DATA FOR PROCESSING →
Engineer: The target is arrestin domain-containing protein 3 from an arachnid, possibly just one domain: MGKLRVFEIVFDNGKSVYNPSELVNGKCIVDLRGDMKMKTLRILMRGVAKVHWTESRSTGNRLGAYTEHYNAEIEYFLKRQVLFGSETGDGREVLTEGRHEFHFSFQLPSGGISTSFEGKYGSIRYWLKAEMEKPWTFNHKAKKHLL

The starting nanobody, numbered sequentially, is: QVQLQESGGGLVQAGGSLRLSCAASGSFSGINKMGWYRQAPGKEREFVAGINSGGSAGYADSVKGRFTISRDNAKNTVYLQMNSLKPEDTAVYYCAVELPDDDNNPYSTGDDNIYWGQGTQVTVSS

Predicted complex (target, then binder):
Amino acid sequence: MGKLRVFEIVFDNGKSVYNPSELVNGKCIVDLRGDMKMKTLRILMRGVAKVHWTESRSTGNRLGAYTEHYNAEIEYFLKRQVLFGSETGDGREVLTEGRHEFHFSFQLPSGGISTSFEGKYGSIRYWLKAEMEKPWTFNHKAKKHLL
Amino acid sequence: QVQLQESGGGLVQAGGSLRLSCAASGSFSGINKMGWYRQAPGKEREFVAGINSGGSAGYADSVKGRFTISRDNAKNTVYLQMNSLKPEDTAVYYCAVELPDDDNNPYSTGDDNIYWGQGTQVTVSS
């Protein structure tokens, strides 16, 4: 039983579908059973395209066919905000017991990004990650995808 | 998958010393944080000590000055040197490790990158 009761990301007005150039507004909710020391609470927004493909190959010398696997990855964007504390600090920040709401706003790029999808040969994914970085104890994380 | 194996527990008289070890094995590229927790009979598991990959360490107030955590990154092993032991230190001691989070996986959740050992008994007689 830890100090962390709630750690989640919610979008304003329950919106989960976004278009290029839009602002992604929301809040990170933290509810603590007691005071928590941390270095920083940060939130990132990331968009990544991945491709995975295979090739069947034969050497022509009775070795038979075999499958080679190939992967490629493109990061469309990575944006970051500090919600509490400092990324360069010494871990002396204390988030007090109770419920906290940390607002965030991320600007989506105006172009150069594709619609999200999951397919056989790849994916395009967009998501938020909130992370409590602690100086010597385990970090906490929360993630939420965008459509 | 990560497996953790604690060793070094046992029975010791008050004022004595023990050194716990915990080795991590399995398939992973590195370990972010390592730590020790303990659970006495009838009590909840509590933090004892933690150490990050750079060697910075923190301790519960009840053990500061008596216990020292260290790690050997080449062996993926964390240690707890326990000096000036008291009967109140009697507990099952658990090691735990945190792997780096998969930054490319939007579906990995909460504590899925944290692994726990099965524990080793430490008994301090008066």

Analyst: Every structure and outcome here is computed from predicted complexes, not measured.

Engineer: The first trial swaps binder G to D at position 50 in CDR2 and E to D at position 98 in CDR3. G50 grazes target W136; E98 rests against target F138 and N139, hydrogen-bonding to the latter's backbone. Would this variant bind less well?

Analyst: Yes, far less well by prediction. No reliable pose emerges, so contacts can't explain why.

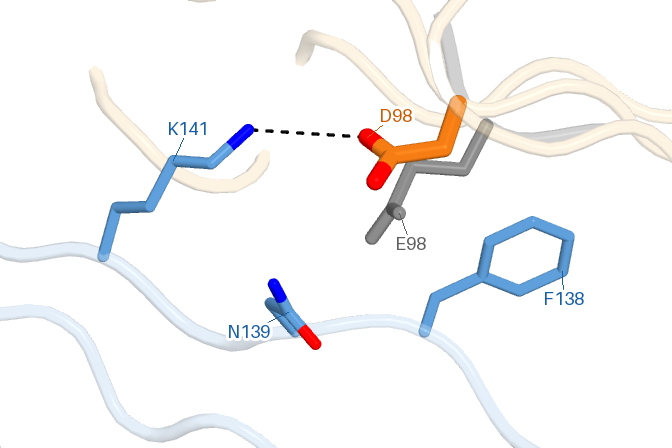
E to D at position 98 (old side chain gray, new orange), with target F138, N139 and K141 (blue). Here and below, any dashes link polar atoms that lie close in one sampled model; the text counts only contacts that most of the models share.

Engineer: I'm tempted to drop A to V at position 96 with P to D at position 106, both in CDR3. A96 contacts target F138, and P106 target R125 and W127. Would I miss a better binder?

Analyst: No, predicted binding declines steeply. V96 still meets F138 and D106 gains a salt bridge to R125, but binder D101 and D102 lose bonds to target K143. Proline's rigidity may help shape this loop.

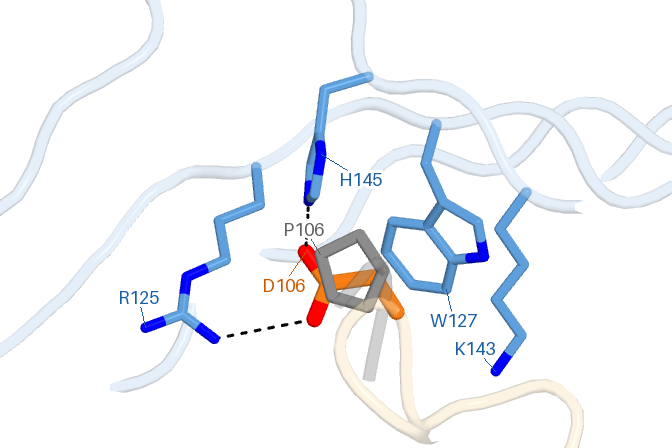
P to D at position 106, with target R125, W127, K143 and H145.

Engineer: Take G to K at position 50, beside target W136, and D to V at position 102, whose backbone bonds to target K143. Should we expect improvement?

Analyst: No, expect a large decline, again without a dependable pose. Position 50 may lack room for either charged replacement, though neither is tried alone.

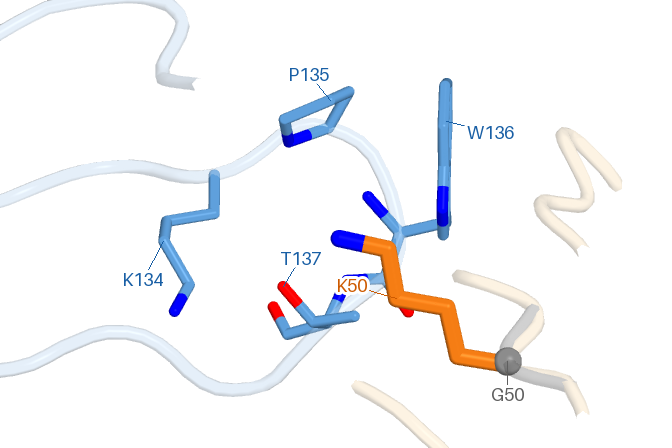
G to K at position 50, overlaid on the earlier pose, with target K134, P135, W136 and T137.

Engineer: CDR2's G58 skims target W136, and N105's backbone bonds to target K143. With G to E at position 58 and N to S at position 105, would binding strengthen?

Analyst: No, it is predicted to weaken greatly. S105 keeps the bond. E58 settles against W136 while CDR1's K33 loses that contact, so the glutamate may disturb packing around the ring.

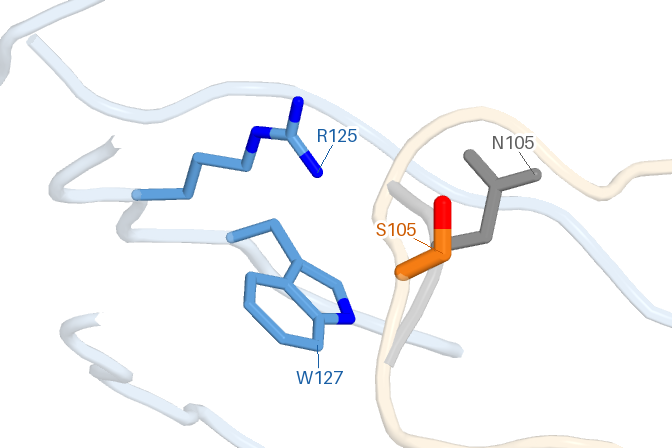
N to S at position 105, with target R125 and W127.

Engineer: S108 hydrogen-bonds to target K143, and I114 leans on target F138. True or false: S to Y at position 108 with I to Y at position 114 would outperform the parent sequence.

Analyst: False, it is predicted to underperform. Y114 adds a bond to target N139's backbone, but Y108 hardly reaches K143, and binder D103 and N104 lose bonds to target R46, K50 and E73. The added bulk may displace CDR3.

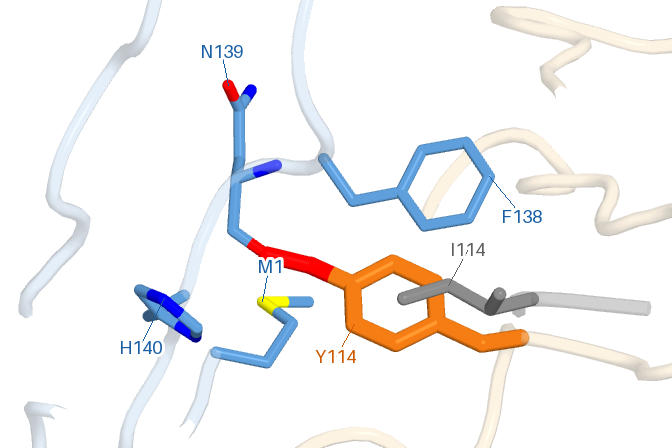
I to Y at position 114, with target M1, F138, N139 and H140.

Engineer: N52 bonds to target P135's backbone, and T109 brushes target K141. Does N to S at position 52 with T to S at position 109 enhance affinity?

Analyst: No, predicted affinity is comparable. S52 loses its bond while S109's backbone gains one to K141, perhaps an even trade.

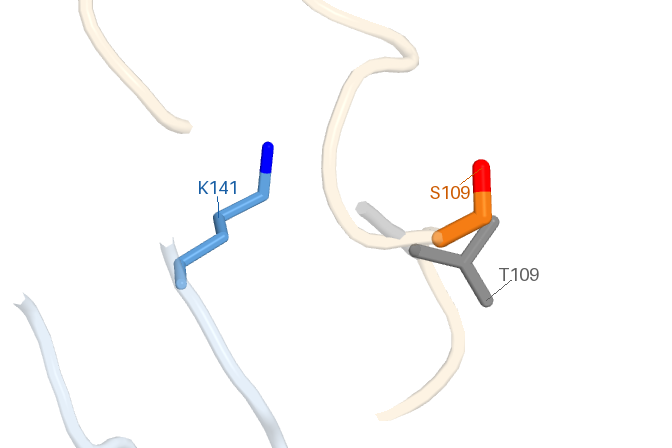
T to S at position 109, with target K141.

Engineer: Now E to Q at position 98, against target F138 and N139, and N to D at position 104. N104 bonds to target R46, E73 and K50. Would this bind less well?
---
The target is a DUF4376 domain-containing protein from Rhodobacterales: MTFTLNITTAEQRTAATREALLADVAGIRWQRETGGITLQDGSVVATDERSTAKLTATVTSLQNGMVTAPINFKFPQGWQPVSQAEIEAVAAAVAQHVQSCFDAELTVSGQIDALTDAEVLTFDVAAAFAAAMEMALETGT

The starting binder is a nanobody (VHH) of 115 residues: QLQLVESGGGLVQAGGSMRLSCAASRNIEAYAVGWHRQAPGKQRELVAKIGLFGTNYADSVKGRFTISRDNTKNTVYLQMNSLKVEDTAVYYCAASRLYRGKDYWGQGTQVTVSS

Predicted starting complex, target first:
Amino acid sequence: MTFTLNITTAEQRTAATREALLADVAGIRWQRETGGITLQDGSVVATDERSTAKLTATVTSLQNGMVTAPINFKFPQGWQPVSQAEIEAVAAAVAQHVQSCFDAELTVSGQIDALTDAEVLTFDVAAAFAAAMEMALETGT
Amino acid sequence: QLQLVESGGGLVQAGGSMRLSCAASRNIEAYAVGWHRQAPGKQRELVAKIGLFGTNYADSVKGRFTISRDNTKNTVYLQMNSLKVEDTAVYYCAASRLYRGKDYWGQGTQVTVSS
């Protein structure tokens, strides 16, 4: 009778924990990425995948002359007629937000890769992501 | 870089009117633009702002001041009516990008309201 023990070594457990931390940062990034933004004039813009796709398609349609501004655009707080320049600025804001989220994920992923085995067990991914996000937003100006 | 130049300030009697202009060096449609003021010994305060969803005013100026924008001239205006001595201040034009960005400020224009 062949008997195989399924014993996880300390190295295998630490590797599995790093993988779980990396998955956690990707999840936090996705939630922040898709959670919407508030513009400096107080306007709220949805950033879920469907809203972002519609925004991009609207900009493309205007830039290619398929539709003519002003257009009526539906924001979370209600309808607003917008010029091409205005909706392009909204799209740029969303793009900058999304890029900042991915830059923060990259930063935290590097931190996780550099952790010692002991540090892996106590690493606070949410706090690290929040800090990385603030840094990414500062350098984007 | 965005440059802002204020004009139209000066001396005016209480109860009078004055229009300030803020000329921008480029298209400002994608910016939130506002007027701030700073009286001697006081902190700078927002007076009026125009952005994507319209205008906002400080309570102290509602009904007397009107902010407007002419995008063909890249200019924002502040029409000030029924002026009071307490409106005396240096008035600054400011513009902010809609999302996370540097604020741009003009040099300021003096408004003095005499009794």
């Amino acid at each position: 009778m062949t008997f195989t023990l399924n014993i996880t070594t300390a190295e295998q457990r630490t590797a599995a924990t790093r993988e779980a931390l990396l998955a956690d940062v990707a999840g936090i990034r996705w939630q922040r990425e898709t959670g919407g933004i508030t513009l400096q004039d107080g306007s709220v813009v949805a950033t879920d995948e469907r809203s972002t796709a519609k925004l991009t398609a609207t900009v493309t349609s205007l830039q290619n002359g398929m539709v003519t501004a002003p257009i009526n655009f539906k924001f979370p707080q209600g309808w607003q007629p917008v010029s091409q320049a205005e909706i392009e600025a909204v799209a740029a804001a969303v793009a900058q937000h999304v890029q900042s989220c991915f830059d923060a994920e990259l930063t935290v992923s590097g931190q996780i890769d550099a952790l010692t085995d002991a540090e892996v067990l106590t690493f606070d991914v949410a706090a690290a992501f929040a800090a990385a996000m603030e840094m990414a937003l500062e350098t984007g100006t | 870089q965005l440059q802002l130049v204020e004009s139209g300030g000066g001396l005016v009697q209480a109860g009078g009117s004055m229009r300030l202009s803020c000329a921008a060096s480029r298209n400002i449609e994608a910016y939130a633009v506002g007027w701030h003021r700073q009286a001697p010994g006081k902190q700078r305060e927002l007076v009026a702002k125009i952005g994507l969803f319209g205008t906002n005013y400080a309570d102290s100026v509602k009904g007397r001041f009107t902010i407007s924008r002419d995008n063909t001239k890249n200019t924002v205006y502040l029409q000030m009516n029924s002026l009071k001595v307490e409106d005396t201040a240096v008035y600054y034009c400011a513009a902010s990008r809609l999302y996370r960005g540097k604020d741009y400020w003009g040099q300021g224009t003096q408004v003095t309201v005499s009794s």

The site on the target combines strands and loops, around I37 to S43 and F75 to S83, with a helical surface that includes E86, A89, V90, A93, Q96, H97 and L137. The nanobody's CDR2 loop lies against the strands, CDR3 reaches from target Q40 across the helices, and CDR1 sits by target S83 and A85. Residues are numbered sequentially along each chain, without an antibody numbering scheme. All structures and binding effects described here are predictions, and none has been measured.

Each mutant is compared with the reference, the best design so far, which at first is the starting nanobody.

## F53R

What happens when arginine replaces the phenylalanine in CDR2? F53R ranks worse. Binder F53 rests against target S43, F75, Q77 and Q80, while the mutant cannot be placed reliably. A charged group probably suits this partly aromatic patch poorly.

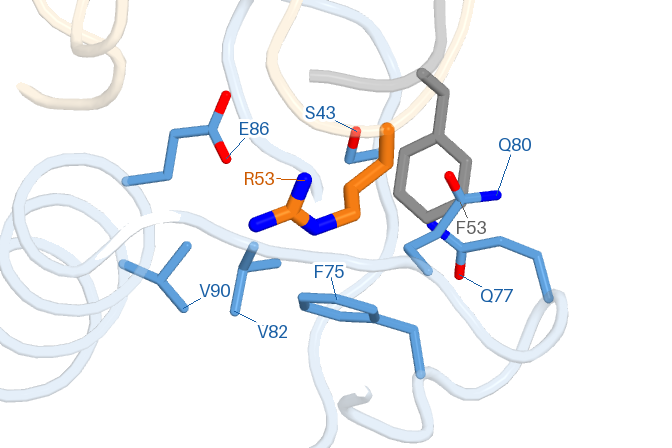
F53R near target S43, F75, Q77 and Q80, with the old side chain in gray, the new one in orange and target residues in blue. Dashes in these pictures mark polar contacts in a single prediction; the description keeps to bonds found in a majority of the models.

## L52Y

WORK TO BE COMPLETED → Go through the entries above and copy each line with "QVQLQESGGGLVQAGGSLRLSCAASGSFSGINKMGWYRQAPGKEREFVAGINSGGSAGYADSVKGRFTISRDNAKNTVYLQMNSLKPEDTAVYYCAVELPDDDNNPYSTGDDNIYWGQGTQVTVSS" in it.

EXERCISE OUTPUT →
The starting nanobody, numbered sequentially, is: QVQLQESGGGLVQAGGSLRLSCAASGSFSGINKMGWYRQAPGKEREFVAGINSGGSAGYADSVKGRFTISRDNAKNTVYLQMNSLKPEDTAVYYCAVELPDDDNNPYSTGDDNIYWGQGTQVTVSS
Amino acid sequence: QVQLQESGGGLVQAGGSLRLSCAASGSFSGINKMGWYRQAPGKEREFVAGINSGGSAGYADSVKGRFTISRDNAKNTVYLQMNSLKPEDTAVYYCAVELPDDDNNPYSTGDDNIYWGQGTQVTVSS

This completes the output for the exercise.